The Role of Landscape and Place in Women’s Identity

Austin encourages her followers to love and admire the Walking Woman regarding her provocative lifestyle, which went against all that is perceived to be a woman’s existence. The character of a roaming woman portrays a befuddled feminist who is unsure what to do with her powerful free spirit who refuses to follow the lifestyle that has been assigned to her. Mary Austin wrote the novel in response to the bigotry, xenophobia, and gender anxiety prevalent at the turn of the twentieth century (Alaimo, 74). During that time, Progressive Conservation Movement headed by Margret Russel Knudsen exalted the mission of the white women which was supposed to protect the home and enshrine the race by conserving the natural resources. However, Mary Austin did not perceive nature as a repository resources to be used in the household but as an undomesticated potentially feminist space. She challenges the domestic ideologies that adhered to the utilitarian conception of nature and encouraged domestic skills in a woman as a qualification for conservation work (Alaimo, 75). She invokes nature to disentangle woman from the domestic ideologies. Besides, she unties nature from utilitarianism by casting it as a woman. In Walking Woman, Austin seems to disagree with the path chosen by the woman (Alaimo, 75). The author acknowledges that women have a right to live the way they want, but she was not happy with how women were exercising their freedom during that era. Conclusively, Mary Austin presents a woman who has no idea of what to do with the freedom presented to her and she chooses the wrong path in exercising the freedom.

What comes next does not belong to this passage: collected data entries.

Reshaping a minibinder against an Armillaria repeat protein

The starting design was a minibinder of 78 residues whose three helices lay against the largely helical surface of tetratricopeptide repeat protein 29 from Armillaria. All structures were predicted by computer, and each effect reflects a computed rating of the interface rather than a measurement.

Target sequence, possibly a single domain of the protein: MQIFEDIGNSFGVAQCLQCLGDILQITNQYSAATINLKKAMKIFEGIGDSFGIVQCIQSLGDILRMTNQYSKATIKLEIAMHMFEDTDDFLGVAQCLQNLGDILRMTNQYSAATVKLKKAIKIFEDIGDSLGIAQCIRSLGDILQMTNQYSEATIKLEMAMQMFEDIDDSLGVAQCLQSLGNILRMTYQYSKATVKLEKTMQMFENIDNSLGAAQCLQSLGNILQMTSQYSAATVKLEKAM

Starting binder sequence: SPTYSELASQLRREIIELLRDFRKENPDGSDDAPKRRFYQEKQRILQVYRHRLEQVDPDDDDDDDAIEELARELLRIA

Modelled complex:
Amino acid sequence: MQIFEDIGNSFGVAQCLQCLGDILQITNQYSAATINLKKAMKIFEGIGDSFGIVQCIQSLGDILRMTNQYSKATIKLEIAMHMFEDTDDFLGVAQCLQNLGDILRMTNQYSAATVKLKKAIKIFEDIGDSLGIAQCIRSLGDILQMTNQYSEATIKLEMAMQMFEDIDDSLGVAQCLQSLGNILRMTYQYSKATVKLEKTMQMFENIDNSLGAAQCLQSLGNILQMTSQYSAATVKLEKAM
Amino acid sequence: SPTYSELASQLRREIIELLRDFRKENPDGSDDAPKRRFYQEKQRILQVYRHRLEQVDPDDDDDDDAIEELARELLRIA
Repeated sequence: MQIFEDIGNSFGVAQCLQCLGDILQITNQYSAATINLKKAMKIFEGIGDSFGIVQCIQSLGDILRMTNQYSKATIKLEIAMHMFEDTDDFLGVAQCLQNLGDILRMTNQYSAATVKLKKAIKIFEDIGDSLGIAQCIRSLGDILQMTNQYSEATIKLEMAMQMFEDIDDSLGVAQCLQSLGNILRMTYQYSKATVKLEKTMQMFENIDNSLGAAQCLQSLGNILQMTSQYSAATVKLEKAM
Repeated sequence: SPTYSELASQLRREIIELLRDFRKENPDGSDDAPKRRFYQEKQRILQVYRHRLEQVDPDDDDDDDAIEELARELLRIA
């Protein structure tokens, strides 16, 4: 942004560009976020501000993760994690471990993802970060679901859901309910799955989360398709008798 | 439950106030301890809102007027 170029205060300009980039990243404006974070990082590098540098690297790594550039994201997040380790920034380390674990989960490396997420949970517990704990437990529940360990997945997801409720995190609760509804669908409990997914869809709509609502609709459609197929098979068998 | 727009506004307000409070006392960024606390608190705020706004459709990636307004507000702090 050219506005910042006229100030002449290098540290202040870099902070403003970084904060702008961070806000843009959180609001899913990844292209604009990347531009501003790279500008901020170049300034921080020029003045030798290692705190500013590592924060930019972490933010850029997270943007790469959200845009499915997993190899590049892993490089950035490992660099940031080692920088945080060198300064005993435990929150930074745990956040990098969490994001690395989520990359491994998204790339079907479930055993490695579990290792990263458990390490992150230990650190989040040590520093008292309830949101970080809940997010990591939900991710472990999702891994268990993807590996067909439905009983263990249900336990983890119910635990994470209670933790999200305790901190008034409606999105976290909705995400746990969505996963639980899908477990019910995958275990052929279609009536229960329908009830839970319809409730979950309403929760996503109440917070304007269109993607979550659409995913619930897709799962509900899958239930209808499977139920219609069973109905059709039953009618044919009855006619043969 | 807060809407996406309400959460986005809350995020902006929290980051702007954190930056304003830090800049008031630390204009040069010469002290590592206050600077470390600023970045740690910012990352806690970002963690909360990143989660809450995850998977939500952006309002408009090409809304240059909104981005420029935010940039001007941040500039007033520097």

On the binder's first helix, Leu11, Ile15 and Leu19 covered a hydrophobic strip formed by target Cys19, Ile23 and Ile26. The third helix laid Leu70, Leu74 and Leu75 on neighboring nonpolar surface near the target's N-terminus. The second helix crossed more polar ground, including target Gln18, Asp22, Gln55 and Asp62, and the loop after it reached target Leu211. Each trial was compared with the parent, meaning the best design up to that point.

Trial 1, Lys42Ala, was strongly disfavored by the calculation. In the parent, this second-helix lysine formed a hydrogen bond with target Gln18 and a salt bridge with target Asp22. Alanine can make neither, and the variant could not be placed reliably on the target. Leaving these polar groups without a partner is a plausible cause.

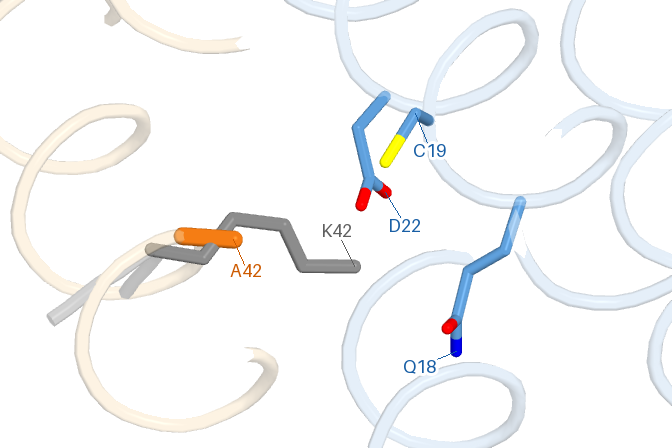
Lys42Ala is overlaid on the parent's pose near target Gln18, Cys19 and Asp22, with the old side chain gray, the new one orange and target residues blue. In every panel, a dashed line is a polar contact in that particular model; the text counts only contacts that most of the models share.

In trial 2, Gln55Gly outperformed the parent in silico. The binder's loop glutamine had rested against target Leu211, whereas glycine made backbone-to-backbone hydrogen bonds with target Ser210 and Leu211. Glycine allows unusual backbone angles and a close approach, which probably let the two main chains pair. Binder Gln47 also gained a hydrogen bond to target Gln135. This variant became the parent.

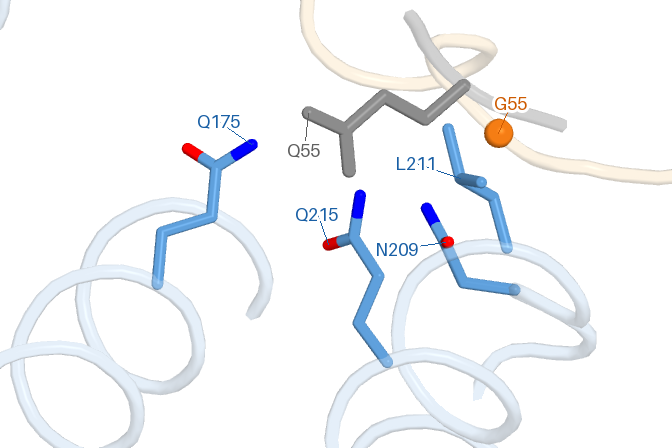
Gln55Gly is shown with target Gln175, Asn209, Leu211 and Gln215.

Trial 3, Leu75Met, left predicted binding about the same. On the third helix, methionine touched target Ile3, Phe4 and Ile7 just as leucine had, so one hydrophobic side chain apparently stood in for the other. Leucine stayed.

Woman Hollering Creek by Sandra Cisnersos

The article shows how myths are used to define the Mexican women living in Chicago in a chain of linguistic, psychological as well as spiritual border crossings. The story opens a borderland space in which old myths take a new resonance, and new stories are possible (Doyle, 53). The main character in the article seeks a language in which she can communicate on behalf of women who are suffering in silence under male violence. The author presents a woman who is torn between two cultures. She is a Mexican living in America and the difficulties she has to go through. The woman ends up belonging to neither the Mexican culture nor the American culture. In the stories told in Woman Hollering Creek, Cisnersos reshapes the myths in a manner that they define the identity of Chicana conjuring the ghostly spirits (Doyle, 54). She charts the spaces between the borderlands and remaps symbolic maternal landscapes in which the ghostly wail of La Llorona is replaced by her own voice that calls Cleόfilas to a spiritual birth. In the article, the author shows how self-identity among women surrounded in two different cultures is difficult since it is suppressed by poverty and culture. She explains how such women have to struggle towards self-definition as well as to be in control of their own destinies. Some of the characters attempt to escape the patriarchal leadership through education as well as self-expression (Doyle, 56). Contrary to Walking Woman, Woman Hollering Creek presents a woman without freedom, but she is doing the right thing to search for her rights. She is expressing herself and searches for knowledge to run away from her adversaries.

Works Cited

Alaimo, Stacy. “The undomesticated nature of feminism: Mary Austin and the progressive women conservationists.” Studies in American Fiction 26.1 (1998): 73-96.

Doyle, Jacqueline. “Haunting the Borderlands: La Llorona in Sandra Cisneros’s” Woman Hollering Creek”.” Frontiers: A Journal of Women Studies 16.1 (1996): 53-70.